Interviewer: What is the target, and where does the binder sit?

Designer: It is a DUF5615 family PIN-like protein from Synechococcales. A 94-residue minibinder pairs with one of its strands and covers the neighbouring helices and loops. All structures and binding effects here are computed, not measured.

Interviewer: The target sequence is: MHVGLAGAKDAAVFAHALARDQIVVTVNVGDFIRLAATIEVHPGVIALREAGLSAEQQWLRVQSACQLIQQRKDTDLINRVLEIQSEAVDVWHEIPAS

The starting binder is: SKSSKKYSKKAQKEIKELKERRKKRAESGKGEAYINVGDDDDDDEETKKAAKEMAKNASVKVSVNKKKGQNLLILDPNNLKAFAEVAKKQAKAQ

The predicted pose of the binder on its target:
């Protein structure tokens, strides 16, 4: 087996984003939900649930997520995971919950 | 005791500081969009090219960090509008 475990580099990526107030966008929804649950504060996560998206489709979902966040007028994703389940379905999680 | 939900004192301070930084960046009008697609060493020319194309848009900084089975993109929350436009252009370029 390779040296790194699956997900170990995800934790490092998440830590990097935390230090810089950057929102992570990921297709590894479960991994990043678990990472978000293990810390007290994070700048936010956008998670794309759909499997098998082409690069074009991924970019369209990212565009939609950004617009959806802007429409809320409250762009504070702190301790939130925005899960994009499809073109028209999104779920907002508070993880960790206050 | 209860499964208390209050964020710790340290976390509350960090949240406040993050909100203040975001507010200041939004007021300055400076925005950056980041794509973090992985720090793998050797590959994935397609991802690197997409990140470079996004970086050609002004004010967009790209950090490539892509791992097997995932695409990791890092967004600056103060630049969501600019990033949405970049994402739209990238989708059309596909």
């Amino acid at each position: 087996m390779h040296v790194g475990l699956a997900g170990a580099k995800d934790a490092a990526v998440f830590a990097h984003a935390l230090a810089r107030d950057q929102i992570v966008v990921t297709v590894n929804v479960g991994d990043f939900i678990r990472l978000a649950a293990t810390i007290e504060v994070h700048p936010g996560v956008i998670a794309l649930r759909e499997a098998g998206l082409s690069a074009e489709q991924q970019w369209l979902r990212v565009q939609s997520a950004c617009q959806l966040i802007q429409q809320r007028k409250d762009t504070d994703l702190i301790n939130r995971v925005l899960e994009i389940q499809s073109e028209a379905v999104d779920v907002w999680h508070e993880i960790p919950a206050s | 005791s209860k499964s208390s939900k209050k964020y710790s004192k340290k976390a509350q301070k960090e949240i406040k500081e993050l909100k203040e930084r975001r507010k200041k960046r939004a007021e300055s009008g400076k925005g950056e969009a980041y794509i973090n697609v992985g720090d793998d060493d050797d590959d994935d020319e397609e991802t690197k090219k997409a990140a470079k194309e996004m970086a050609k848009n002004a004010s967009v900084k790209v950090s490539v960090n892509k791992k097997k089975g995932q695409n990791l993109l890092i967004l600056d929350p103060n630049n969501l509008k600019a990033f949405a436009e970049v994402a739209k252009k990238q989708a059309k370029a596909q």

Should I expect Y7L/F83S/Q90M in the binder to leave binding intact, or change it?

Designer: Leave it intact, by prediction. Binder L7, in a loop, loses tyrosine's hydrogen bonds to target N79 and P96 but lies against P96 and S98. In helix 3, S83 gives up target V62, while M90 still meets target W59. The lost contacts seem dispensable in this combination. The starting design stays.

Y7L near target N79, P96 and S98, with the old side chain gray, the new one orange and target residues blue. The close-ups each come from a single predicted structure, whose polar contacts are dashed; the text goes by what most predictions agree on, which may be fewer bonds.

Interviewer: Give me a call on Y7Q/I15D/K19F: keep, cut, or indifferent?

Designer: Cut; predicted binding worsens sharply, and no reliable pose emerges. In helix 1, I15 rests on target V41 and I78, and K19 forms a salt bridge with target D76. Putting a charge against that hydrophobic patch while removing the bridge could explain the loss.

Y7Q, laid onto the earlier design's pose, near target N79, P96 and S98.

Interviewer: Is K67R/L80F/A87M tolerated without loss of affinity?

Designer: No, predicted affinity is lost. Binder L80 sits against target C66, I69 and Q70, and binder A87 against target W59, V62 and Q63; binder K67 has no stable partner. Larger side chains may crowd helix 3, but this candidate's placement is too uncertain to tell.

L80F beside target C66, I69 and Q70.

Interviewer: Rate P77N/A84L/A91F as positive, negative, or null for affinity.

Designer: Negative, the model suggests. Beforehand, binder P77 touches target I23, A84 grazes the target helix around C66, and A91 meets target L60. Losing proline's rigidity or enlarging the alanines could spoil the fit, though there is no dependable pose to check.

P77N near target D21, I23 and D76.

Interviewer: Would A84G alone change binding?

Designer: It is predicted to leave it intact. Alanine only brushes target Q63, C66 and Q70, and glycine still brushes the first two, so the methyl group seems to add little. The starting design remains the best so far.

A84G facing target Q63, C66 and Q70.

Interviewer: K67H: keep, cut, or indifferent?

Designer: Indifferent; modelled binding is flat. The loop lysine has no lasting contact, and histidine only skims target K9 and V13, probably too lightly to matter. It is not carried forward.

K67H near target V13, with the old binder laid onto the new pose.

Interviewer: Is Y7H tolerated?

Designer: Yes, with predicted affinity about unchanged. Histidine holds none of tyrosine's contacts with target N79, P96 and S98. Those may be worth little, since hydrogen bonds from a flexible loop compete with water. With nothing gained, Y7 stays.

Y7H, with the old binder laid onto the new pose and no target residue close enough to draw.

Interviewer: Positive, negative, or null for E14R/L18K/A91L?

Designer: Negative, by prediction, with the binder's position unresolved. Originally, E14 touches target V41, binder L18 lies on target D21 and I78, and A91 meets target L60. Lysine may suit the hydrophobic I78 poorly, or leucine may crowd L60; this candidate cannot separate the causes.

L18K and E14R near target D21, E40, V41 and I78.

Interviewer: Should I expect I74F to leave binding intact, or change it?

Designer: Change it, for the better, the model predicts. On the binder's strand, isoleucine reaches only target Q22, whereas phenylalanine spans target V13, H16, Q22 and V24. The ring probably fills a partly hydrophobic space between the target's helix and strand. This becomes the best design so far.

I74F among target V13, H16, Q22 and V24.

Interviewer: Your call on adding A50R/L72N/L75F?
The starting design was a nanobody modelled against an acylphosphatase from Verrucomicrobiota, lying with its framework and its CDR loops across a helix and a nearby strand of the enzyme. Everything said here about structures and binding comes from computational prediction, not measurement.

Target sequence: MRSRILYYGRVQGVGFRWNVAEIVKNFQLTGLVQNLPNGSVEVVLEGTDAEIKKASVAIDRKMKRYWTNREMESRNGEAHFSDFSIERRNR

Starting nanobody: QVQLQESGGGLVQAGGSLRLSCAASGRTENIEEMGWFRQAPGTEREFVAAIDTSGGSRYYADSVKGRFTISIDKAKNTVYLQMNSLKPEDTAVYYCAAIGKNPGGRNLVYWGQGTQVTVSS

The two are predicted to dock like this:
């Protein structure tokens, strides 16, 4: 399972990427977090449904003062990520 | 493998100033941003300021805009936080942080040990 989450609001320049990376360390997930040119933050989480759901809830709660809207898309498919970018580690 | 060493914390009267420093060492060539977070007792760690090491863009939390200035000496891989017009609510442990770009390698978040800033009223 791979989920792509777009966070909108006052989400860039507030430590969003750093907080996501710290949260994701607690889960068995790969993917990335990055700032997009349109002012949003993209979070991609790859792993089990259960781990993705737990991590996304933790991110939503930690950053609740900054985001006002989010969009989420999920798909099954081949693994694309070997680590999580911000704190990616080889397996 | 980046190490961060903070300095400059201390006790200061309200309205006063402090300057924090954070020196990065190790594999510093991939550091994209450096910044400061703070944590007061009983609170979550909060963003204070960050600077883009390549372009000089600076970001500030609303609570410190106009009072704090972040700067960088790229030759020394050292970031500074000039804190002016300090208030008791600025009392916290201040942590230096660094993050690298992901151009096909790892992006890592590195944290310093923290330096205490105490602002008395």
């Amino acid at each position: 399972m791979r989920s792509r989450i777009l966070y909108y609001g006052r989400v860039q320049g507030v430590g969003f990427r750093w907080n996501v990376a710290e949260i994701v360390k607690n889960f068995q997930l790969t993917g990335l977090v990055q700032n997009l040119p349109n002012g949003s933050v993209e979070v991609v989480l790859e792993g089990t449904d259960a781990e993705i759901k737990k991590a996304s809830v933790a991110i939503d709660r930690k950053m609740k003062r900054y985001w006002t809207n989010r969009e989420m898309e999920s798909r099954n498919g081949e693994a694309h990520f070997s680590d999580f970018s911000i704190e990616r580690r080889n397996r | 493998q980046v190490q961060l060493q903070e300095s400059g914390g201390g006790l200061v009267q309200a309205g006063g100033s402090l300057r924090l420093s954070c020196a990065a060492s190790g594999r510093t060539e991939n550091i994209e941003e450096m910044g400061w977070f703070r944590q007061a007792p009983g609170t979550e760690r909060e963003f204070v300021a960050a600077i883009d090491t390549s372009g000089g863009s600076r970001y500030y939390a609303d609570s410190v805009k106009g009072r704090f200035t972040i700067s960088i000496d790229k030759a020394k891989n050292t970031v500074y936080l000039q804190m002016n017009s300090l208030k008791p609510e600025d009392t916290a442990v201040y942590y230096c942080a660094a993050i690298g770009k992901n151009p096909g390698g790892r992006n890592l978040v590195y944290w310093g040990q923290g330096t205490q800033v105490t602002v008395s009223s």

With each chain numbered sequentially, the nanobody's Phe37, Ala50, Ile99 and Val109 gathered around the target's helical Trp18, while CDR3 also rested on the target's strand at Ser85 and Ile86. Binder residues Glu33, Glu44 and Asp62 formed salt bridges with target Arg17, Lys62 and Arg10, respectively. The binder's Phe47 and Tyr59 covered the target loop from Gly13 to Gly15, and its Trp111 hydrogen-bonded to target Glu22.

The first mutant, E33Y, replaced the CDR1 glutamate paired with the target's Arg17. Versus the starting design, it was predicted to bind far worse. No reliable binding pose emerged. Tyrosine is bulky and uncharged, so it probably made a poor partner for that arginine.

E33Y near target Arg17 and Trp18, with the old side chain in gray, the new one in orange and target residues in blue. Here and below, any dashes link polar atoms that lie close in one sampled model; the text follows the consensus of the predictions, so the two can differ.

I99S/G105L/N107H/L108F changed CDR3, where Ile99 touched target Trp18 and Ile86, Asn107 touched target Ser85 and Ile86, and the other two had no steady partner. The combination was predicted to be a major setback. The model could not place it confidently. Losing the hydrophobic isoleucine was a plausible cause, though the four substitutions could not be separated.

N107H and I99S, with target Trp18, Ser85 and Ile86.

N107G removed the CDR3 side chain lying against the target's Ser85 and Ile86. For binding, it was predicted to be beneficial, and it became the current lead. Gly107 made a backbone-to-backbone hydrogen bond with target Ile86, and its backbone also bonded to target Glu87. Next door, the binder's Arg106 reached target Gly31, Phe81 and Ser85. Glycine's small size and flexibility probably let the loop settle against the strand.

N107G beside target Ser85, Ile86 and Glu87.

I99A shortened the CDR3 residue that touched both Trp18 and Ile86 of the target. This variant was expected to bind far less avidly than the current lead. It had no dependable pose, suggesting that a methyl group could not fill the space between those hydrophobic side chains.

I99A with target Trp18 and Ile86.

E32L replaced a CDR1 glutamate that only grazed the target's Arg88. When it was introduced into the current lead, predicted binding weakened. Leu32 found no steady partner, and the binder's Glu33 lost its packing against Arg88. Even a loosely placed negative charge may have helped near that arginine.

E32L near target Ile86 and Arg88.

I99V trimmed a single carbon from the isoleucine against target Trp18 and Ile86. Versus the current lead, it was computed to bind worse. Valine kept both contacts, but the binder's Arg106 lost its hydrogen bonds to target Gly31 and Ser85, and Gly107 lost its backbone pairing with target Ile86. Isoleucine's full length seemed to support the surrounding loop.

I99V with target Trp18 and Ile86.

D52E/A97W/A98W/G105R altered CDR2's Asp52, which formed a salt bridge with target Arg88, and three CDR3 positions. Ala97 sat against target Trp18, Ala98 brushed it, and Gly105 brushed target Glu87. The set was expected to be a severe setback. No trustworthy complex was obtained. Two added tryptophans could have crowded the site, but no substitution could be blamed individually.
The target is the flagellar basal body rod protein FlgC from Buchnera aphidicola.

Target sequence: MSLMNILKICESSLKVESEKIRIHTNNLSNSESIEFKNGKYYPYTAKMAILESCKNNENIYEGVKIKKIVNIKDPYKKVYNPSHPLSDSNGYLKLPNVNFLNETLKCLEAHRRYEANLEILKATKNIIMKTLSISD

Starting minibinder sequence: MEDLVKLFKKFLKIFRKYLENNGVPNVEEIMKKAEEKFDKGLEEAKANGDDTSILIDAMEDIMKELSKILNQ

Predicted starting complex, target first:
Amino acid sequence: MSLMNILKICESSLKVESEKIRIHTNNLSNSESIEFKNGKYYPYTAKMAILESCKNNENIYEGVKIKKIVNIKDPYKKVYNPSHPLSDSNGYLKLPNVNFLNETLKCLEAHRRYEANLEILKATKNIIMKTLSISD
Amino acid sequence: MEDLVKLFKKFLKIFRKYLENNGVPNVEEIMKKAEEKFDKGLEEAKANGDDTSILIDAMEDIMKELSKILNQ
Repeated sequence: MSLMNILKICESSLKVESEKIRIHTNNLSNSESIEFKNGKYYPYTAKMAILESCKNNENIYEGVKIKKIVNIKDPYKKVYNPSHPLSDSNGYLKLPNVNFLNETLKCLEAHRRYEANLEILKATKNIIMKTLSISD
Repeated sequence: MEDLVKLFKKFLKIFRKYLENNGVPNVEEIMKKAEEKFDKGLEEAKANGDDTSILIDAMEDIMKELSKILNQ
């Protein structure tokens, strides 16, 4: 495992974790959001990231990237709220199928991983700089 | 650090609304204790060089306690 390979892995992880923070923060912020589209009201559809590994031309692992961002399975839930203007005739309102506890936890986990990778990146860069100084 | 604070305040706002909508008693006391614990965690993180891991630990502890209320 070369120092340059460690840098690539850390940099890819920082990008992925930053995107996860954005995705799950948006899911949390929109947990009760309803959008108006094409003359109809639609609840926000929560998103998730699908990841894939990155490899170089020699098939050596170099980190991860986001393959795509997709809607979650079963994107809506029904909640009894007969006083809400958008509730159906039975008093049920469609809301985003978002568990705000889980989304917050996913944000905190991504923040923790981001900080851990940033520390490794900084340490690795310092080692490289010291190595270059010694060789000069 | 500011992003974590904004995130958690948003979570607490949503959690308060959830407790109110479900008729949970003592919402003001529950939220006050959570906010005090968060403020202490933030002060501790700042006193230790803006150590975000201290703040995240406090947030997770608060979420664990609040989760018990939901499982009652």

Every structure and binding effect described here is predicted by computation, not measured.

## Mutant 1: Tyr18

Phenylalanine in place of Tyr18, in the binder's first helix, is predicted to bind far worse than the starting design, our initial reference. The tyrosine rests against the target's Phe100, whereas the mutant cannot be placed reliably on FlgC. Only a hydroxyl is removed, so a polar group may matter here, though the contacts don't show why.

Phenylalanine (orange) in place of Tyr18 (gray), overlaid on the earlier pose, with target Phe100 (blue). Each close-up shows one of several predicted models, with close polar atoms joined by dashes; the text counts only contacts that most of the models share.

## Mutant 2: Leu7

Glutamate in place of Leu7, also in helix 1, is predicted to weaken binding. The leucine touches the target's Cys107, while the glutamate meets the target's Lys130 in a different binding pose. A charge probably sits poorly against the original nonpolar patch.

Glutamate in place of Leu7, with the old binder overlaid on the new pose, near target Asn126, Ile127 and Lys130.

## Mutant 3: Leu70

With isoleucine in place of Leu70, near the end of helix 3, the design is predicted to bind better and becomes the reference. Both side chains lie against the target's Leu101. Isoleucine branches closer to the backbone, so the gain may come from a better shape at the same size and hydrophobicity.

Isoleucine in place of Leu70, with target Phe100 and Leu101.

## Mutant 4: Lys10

■ ASSIGNMENT ■
Please output the exact lines of the records above, beginning with the first and stopping after the line that holds "The starting binder", and nothing else.

■ ANSWER SECTION ■
Interviewer: What is the target, and where does the binder sit?

Designer: It is a DUF5615 family PIN-like protein from Synechococcales. A 94-residue minibinder pairs with one of its strands and covers the neighbouring helices and loops. All structures and binding effects here are computed, not measured.

Interviewer: The target sequence is: MHVGLAGAKDAAVFAHALARDQIVVTVNVGDFIRLAATIEVHPGVIALREAGLSAEQQWLRVQSACQLIQQRKDTDLINRVLEIQSEAVDVWHEIPAS

The starting binder is: SKSSKKYSKKAQKEIKELKERRKKRAESGKGEAYINVGDDDDDDEETKKAAKEMAKNASVKVSVNKKKGQNLLILDPNNLKAFAEVAKKQAKAQ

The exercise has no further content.